Medtech industry giant Smith & Nephew (FTSE:SN, NYSE:SNN) may see rivals attempt to steal away its $1.7 billion deal for sports medicine company ArthroCare (NSDQ:ARTC), which has become a more attractive target since Smith & Nephew’s original offer.
ARTC shares have gained about 9% since announcing the mega-offer from Smith & Nephew, which agreed to buy ArthroCare for $48.25 per share. ARTC opened at $49.50 today, and analysts have speculated that the stock’s sudden rise may draw other offers to the table.
"There are a lot of reasons why a bigger company would want this," J.P Morgan analyst David Turkaly told Bloomberg. "Could somebody pay more than $1.7 billion for ArthroCare? I think the answer could be yes."
ARTC shares were flat in the early afternoon, opening at $49.50 and trading at $49.54 as of about 12:10 p.m. The stock has gained 23.1% since the start of the year. SNN shares were up 2.2% to $73.37 as of about 11:30 a.m., having gained 2.3% since this year.
With the new gains, ARTC shares are at a $45.70 20-day stock price average, bumping Smith & Nephew’s offer down to a premium of just 5.6%. That’s the lowest premium since the 1990s for a medtech offer greater than $500 million, Bloomberg reported.

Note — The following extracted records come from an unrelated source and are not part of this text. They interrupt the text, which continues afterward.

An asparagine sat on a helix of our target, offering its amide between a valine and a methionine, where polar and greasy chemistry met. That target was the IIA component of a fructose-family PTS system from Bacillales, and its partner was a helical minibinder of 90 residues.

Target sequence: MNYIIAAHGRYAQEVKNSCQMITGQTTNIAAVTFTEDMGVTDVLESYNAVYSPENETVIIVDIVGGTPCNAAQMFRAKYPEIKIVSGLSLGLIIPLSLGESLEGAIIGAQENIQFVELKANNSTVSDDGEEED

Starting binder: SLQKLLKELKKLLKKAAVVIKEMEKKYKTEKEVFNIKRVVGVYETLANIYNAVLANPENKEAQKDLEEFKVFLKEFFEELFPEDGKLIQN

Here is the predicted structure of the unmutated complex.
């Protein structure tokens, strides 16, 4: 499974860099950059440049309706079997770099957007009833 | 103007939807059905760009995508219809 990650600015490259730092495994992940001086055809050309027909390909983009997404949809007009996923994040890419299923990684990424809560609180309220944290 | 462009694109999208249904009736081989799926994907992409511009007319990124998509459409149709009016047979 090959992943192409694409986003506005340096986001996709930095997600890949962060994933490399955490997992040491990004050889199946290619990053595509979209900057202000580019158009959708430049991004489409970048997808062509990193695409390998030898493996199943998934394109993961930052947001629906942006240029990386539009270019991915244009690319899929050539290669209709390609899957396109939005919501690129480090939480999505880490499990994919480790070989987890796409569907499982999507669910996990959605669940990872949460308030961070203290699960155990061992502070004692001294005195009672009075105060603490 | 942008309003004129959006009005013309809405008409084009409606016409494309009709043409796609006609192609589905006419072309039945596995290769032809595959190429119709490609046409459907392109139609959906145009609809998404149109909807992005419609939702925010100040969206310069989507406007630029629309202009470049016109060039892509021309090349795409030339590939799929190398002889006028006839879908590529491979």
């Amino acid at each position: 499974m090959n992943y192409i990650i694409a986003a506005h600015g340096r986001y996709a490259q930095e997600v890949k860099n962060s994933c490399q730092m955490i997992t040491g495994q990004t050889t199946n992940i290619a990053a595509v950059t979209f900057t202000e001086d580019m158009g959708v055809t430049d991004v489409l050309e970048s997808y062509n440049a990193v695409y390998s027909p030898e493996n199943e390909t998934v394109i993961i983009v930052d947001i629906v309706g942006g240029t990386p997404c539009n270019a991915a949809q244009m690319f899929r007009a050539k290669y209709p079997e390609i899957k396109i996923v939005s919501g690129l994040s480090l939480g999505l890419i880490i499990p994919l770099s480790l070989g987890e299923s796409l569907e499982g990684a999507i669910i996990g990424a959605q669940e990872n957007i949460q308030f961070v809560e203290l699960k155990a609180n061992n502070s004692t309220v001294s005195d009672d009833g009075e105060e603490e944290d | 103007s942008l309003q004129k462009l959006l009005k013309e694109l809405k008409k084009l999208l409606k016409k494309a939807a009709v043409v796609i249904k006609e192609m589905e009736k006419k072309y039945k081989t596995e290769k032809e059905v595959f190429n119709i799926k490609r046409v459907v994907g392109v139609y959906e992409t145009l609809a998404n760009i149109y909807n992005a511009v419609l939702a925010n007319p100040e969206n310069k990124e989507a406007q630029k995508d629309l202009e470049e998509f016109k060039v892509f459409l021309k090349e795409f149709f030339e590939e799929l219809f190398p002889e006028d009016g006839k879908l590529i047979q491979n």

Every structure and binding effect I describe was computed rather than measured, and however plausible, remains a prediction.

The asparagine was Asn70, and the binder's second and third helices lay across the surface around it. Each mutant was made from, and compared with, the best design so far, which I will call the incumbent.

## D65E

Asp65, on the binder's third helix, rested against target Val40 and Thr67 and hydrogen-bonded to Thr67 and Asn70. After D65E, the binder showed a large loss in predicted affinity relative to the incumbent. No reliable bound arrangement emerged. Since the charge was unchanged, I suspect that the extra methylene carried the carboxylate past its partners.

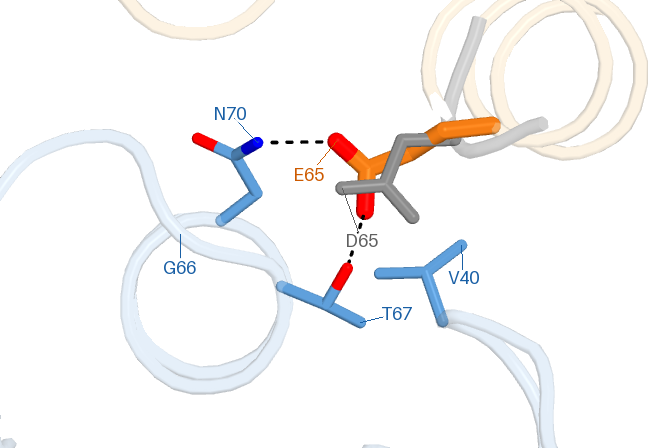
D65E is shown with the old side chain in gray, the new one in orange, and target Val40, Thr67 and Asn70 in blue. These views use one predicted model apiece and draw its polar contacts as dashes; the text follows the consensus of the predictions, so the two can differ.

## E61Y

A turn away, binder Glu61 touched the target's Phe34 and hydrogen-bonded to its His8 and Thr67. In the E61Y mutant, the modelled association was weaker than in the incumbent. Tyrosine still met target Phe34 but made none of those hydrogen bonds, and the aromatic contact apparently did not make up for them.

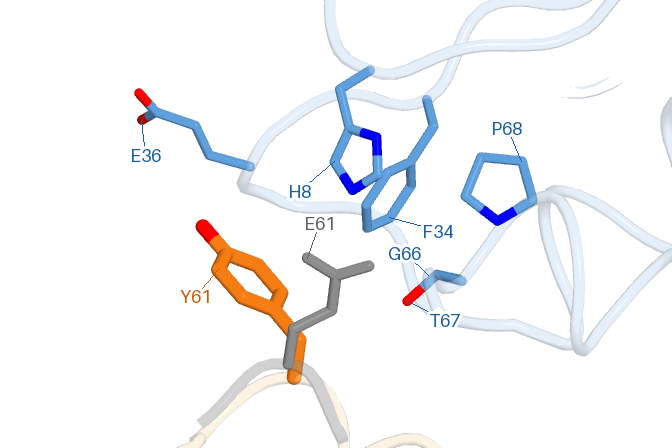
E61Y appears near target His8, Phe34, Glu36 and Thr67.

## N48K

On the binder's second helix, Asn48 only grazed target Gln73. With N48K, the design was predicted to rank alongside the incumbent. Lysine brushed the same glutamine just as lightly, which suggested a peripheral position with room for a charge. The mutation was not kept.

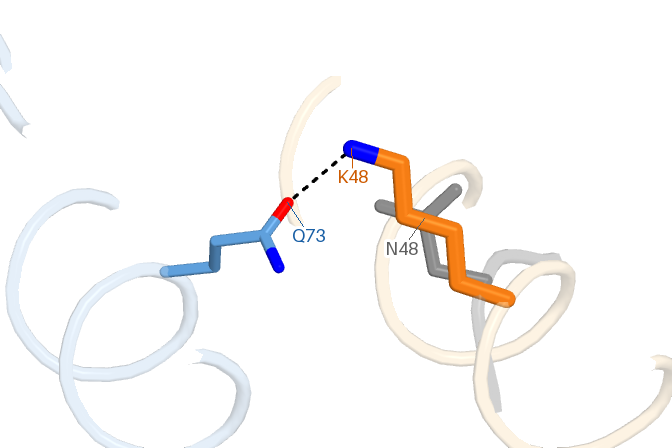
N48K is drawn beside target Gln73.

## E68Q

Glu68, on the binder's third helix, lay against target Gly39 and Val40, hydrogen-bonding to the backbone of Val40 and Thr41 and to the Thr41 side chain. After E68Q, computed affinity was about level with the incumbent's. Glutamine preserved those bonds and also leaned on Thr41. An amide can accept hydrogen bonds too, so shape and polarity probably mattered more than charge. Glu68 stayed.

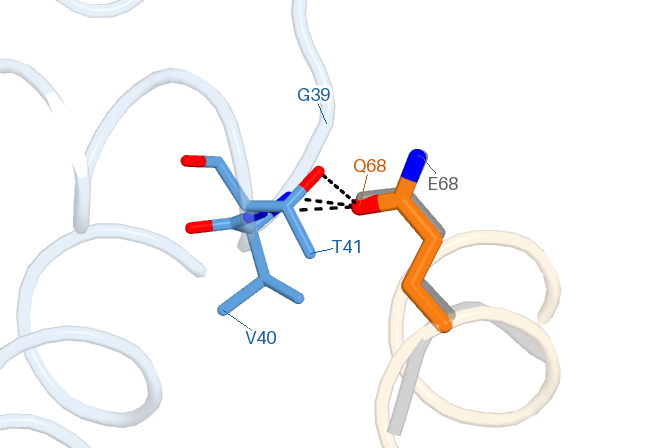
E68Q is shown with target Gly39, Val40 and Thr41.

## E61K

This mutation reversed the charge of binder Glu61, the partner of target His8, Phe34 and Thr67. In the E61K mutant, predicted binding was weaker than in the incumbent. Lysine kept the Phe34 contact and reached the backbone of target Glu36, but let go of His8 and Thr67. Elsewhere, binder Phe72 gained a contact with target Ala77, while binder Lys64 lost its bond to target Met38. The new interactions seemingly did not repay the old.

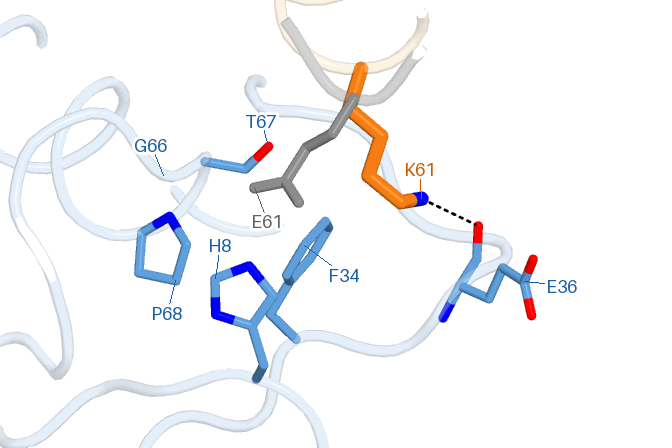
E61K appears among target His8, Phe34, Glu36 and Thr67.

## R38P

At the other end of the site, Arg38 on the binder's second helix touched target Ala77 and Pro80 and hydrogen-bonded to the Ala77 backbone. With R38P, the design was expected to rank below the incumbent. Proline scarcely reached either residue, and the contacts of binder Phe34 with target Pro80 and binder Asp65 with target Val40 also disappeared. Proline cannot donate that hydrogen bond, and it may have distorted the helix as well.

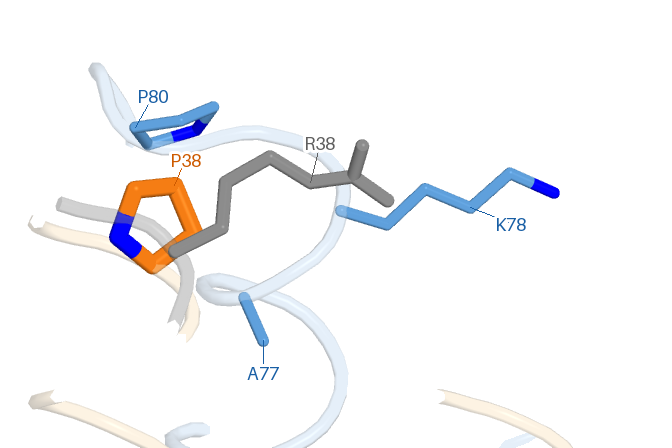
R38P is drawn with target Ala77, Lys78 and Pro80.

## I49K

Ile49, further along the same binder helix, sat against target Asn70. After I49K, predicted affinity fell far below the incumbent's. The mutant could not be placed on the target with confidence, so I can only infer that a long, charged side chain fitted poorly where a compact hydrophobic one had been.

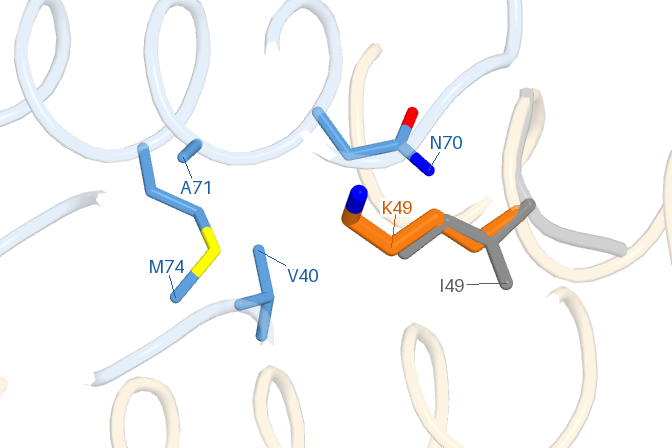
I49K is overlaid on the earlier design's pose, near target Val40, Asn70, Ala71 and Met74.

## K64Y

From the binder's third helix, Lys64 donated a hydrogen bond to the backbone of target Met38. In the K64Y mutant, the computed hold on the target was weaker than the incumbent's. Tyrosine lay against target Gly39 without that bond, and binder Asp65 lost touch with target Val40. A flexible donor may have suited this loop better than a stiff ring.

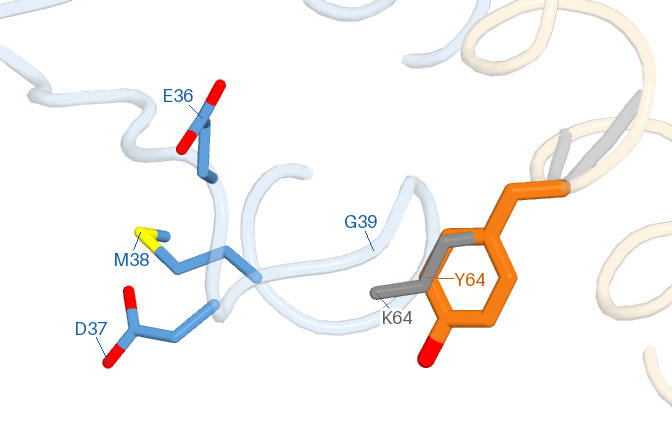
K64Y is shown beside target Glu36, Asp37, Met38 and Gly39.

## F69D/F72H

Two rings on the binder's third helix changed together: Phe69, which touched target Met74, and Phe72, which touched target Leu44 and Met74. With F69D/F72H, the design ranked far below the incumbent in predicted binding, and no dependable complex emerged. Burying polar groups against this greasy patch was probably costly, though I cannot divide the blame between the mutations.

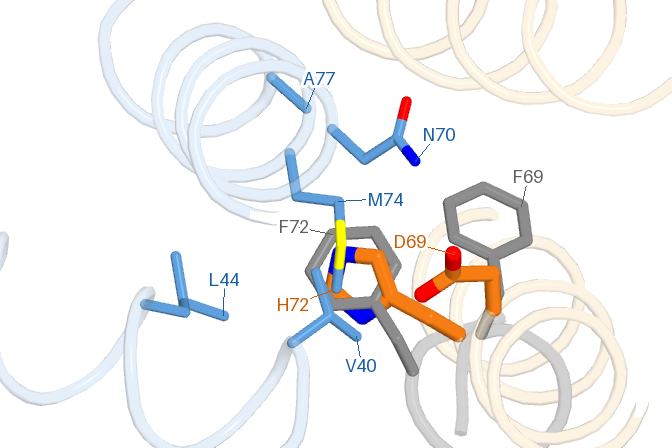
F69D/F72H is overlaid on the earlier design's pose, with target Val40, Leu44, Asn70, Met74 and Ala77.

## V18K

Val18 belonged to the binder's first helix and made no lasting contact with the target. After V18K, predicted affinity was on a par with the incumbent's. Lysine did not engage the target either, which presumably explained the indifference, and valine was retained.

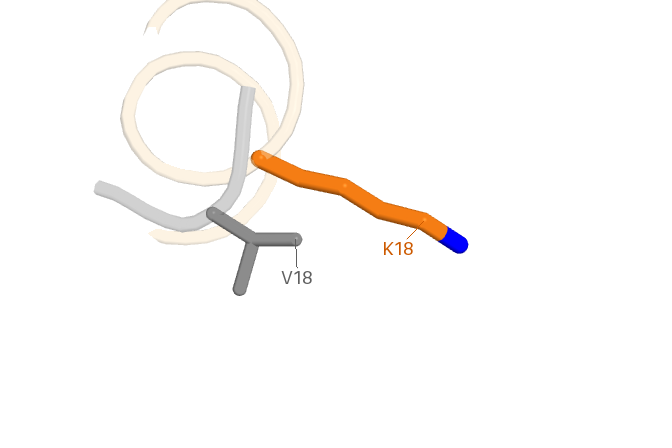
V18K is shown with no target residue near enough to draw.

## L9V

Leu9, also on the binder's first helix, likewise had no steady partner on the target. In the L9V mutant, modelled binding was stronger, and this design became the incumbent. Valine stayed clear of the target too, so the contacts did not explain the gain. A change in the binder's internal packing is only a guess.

ArthroCare has an attractive portfolio of sports medicine technologies and minimally invasive surgical systems, and the recent settlement of a Dept. of Justice fraud case prompted speculation that the company was ripe for a buyout. Industry titans such as Johnson & Johnson (NYSE:JNJ) and Stryker (NYSE:SYK) are among the most likely to get into the game and attempt to out-bid Smith & Nephew, J.P. Morgan and other analysts told Bloomberg.
Smith & Nephew early this month announced that had made a $1.7 billion offer for ArthroCare, a price-tag that, at the time, represented a premium of about 6.3% on ARTC shares. With the recent surge in ARTC value, Smith & Nephew’s offer represents an ever-smaller premium over the company’s value.
An acquisition became more feasible for ArthroCare early this year, when it agreed to pay $30 million to settle a $400 million fraud case with the U.S. Justice Dept. The Jan. 7 deal put to rest a years-long probe into an alleged scheme designed to generate false revenue numbers to meet internal and external forecasts by dumping inventory, first with a distributor called DiscoCare and eventually via free shipments to end-users.
Smith & Nephew said it expects the ArthroCare buyout to add roughly $85 million to its annual trading profit after integration, slated to be complete in about 3 years. The merger is projected to cost about $100 million over 3 years, according to a press release. The British healthcare conglomerate said it plans to finance the deal by tapping a $1 billion credit revolver and a new, $1.4 billion term loan. Smith & Nephew said it’s halting its $300 million share buyback program after repurchasing some $226 million worth of its own stock.